Input:
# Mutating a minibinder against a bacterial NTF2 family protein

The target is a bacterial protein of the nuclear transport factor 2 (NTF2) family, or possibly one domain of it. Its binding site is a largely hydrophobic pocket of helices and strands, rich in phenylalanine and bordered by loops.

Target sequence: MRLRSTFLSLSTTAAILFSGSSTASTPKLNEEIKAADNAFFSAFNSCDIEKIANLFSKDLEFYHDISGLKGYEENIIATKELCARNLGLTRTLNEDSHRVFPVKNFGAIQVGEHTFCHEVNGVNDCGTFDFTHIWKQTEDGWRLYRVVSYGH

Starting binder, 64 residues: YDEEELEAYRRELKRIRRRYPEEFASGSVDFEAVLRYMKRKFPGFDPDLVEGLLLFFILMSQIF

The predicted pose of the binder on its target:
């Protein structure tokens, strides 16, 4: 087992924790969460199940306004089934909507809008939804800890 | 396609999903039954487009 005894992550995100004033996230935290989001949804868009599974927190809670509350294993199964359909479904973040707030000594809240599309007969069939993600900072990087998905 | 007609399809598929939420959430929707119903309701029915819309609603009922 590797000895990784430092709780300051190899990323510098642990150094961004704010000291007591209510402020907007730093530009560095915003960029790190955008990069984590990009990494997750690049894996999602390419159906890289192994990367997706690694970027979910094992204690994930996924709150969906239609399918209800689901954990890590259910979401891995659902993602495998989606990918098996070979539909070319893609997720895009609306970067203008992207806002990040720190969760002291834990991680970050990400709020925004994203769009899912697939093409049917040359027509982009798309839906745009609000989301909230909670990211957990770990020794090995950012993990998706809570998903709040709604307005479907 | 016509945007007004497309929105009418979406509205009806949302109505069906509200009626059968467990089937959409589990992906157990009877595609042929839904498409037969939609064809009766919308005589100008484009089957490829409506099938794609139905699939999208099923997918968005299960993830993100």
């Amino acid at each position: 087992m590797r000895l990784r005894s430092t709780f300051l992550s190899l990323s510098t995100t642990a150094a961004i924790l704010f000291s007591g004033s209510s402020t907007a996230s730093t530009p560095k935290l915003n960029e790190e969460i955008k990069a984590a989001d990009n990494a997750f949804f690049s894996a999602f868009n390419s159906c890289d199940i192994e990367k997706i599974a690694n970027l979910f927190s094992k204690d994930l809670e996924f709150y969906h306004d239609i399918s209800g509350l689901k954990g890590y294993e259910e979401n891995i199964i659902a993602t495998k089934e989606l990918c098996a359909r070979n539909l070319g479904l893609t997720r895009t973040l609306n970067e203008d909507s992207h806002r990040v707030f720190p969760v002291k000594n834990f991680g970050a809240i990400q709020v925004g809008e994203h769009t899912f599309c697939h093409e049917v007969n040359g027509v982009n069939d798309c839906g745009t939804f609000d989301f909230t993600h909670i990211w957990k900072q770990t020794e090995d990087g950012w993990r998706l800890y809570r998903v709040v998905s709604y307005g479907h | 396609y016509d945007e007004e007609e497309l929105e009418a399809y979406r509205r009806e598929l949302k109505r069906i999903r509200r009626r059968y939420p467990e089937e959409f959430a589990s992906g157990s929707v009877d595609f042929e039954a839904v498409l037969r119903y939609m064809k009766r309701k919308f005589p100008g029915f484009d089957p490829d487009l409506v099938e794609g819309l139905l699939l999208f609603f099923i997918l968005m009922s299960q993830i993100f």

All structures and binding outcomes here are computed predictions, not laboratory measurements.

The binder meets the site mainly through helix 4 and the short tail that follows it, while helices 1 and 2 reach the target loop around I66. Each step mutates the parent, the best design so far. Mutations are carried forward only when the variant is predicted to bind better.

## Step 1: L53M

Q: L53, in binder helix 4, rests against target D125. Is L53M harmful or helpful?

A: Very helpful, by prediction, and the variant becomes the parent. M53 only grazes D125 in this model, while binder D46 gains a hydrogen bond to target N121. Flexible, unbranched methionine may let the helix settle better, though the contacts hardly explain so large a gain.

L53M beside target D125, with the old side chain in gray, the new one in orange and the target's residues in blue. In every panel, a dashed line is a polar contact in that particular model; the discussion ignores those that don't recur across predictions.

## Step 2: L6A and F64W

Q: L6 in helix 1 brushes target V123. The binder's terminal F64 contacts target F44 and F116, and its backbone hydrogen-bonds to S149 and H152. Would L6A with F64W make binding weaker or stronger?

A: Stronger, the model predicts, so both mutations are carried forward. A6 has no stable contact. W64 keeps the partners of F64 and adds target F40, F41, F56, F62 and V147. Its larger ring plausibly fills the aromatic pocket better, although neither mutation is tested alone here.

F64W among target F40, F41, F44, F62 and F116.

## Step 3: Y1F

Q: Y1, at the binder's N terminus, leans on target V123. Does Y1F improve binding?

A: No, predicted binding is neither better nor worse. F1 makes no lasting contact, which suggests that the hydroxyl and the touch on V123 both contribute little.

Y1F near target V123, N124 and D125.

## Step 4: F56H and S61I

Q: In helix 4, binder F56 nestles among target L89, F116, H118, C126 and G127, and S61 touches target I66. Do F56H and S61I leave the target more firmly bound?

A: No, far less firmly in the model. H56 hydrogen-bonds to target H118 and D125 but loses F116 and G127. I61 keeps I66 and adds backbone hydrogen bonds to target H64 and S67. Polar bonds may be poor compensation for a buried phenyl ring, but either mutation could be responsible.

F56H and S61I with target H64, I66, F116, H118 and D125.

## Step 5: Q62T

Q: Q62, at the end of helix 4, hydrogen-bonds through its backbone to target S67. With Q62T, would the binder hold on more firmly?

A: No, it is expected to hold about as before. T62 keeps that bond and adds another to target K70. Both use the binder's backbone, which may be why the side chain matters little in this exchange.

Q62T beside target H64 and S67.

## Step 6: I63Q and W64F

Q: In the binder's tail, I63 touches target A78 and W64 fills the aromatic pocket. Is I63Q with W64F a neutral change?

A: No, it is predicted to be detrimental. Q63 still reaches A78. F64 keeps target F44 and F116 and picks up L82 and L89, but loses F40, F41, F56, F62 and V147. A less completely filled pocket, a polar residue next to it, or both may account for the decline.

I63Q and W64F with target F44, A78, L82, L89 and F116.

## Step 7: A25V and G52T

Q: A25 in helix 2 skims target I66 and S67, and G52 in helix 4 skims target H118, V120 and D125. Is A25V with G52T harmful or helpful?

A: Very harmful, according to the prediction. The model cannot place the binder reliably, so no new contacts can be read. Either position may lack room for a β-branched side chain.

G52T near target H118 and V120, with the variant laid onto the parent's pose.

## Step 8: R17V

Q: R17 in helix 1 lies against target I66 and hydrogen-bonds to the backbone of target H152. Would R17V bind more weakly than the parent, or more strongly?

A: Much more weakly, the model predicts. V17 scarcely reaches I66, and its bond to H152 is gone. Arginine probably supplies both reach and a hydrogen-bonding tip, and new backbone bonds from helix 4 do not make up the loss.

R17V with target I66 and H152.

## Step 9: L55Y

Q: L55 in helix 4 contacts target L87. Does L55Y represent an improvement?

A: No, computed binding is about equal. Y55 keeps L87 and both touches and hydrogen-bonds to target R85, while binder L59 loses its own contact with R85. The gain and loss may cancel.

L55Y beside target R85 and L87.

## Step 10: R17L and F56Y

Work instruction: Copy out all of the material, word for word.

Exercise answer:
# Mutating a minibinder against a bacterial NTF2 family protein

The target is a bacterial protein of the nuclear transport factor 2 (NTF2) family, or possibly one domain of it. Its binding site is a largely hydrophobic pocket of helices and strands, rich in phenylalanine and bordered by loops.

Target sequence: MRLRSTFLSLSTTAAILFSGSSTASTPKLNEEIKAADNAFFSAFNSCDIEKIANLFSKDLEFYHDISGLKGYEENIIATKELCARNLGLTRTLNEDSHRVFPVKNFGAIQVGEHTFCHEVNGVNDCGTFDFTHIWKQTEDGWRLYRVVSYGH

Starting binder, 64 residues: YDEEELEAYRRELKRIRRRYPEEFASGSVDFEAVLRYMKRKFPGFDPDLVEGLLLFFILMSQIF

The predicted pose of the binder on its target:
């Protein structure tokens, strides 16, 4: 087992924790969460199940306004089934909507809008939804800890 | 396609999903039954487009 005894992550995100004033996230935290989001949804868009599974927190809670509350294993199964359909479904973040707030000594809240599309007969069939993600900072990087998905 | 007609399809598929939420959430929707119903309701029915819309609603009922 590797000895990784430092709780300051190899990323510098642990150094961004704010000291007591209510402020907007730093530009560095915003960029790190955008990069984590990009990494997750690049894996999602390419159906890289192994990367997706690694970027979910094992204690994930996924709150969906239609399918209800689901954990890590259910979401891995659902993602495998989606990918098996070979539909070319893609997720895009609306970067203008992207806002990040720190969760002291834990991680970050990400709020925004994203769009899912697939093409049917040359027509982009798309839906745009609000989301909230909670990211957990770990020794090995950012993990998706809570998903709040709604307005479907 | 016509945007007004497309929105009418979406509205009806949302109505069906509200009626059968467990089937959409589990992906157990009877595609042929839904498409037969939609064809009766919308005589100008484009089957490829409506099938794609139905699939999208099923997918968005299960993830993100």
């Amino acid at each position: 087992m590797r000895l990784r005894s430092t709780f300051l992550s190899l990323s510098t995100t642990a150094a961004i924790l704010f000291s007591g004033s209510s402020t907007a996230s730093t530009p560095k935290l915003n960029e790190e969460i955008k990069a984590a989001d990009n990494a997750f949804f690049s894996a999602f868009n390419s159906c890289d199940i192994e990367k997706i599974a690694n970027l979910f927190s094992k204690d994930l809670e996924f709150y969906h306004d239609i399918s209800g509350l689901k954990g890590y294993e259910e979401n891995i199964i659902a993602t495998k089934e989606l990918c098996a359909r070979n539909l070319g479904l893609t997720r895009t973040l609306n970067e203008d909507s992207h806002r990040v707030f720190p969760v002291k000594n834990f991680g970050a809240i990400q709020v925004g809008e994203h769009t899912f599309c697939h093409e049917v007969n040359g027509v982009n069939d798309c839906g745009t939804f609000d989301f909230t993600h909670i990211w957990k900072q770990t020794e090995d990087g950012w993990r998706l800890y809570r998903v709040v998905s709604y307005g479907h | 396609y016509d945007e007004e007609e497309l929105e009418a399809y979406r509205r009806e598929l949302k109505r069906i999903r509200r009626r059968y939420p467990e089937e959409f959430a589990s992906g157990s929707v009877d595609f042929e039954a839904v498409l037969r119903y939609m064809k009766r309701k919308f005589p100008g029915f484009d089957p490829d487009l409506v099938e794609g819309l139905l699939l999208f609603f099923i997918l968005m009922s299960q993830i993100f």

All structures and binding outcomes here are computed predictions, not laboratory measurements.

The binder meets the site mainly through helix 4 and the short tail that follows it, while helices 1 and 2 reach the target loop around I66. Each step mutates the parent, the best design so far. Mutations are carried forward only when the variant is predicted to bind better.

## Step 1: L53M

Q: L53, in binder helix 4, rests against target D125. Is L53M harmful or helpful?

A: Very helpful, by prediction, and the variant becomes the parent. M53 only grazes D125 in this model, while binder D46 gains a hydrogen bond to target N121. Flexible, unbranched methionine may let the helix settle better, though the contacts hardly explain so large a gain.

L53M beside target D125, with the old side chain in gray, the new one in orange and the target's residues in blue. In every panel, a dashed line is a polar contact in that particular model; the discussion ignores those that don't recur across predictions.

## Step 2: L6A and F64W

Q: L6 in helix 1 brushes target V123. The binder's terminal F64 contacts target F44 and F116, and its backbone hydrogen-bonds to S149 and H152. Would L6A with F64W make binding weaker or stronger?

A: Stronger, the model predicts, so both mutations are carried forward. A6 has no stable contact. W64 keeps the partners of F64 and adds target F40, F41, F56, F62 and V147. Its larger ring plausibly fills the aromatic pocket better, although neither mutation is tested alone here.

F64W among target F40, F41, F44, F62 and F116.

## Step 3: Y1F

Q: Y1, at the binder's N terminus, leans on target V123. Does Y1F improve binding?

A: No, predicted binding is neither better nor worse. F1 makes no lasting contact, which suggests that the hydroxyl and the touch on V123 both contribute little.

Y1F near target V123, N124 and D125.

## Step 4: F56H and S61I

Q: In helix 4, binder F56 nestles among target L89, F116, H118, C126 and G127, and S61 touches target I66. Do F56H and S61I leave the target more firmly bound?

A: No, far less firmly in the model. H56 hydrogen-bonds to target H118 and D125 but loses F116 and G127. I61 keeps I66 and adds backbone hydrogen bonds to target H64 and S67. Polar bonds may be poor compensation for a buried phenyl ring, but either mutation could be responsible.

F56H and S61I with target H64, I66, F116, H118 and D125.

## Step 5: Q62T

Q: Q62, at the end of helix 4, hydrogen-bonds through its backbone to target S67. With Q62T, would the binder hold on more firmly?

A: No, it is expected to hold about as before. T62 keeps that bond and adds another to target K70. Both use the binder's backbone, which may be why the side chain matters little in this exchange.

Q62T beside target H64 and S67.

## Step 6: I63Q and W64F

Q: In the binder's tail, I63 touches target A78 and W64 fills the aromatic pocket. Is I63Q with W64F a neutral change?

A: No, it is predicted to be detrimental. Q63 still reaches A78. F64 keeps target F44 and F116 and picks up L82 and L89, but loses F40, F41, F56, F62 and V147. A less completely filled pocket, a polar residue next to it, or both may account for the decline.

I63Q and W64F with target F44, A78, L82, L89 and F116.

## Step 7: A25V and G52T

Q: A25 in helix 2 skims target I66 and S67, and G52 in helix 4 skims target H118, V120 and D125. Is A25V with G52T harmful or helpful?

A: Very harmful, according to the prediction. The model cannot place the binder reliably, so no new contacts can be read. Either position may lack room for a β-branched side chain.

G52T near target H118 and V120, with the variant laid onto the parent's pose.

## Step 8: R17V

Q: R17 in helix 1 lies against target I66 and hydrogen-bonds to the backbone of target H152. Would R17V bind more weakly than the parent, or more strongly?

A: Much more weakly, the model predicts. V17 scarcely reaches I66, and its bond to H152 is gone. Arginine probably supplies both reach and a hydrogen-bonding tip, and new backbone bonds from helix 4 do not make up the loss.

R17V with target I66 and H152.

## Step 9: L55Y

Q: L55 in helix 4 contacts target L87. Does L55Y represent an improvement?

A: No, computed binding is about equal. Y55 keeps L87 and both touches and hydrogen-bonds to target R85, while binder L59 loses its own contact with R85. The gain and loss may cancel.

L55Y beside target R85 and L87.

## Step 10: R17L and F56Y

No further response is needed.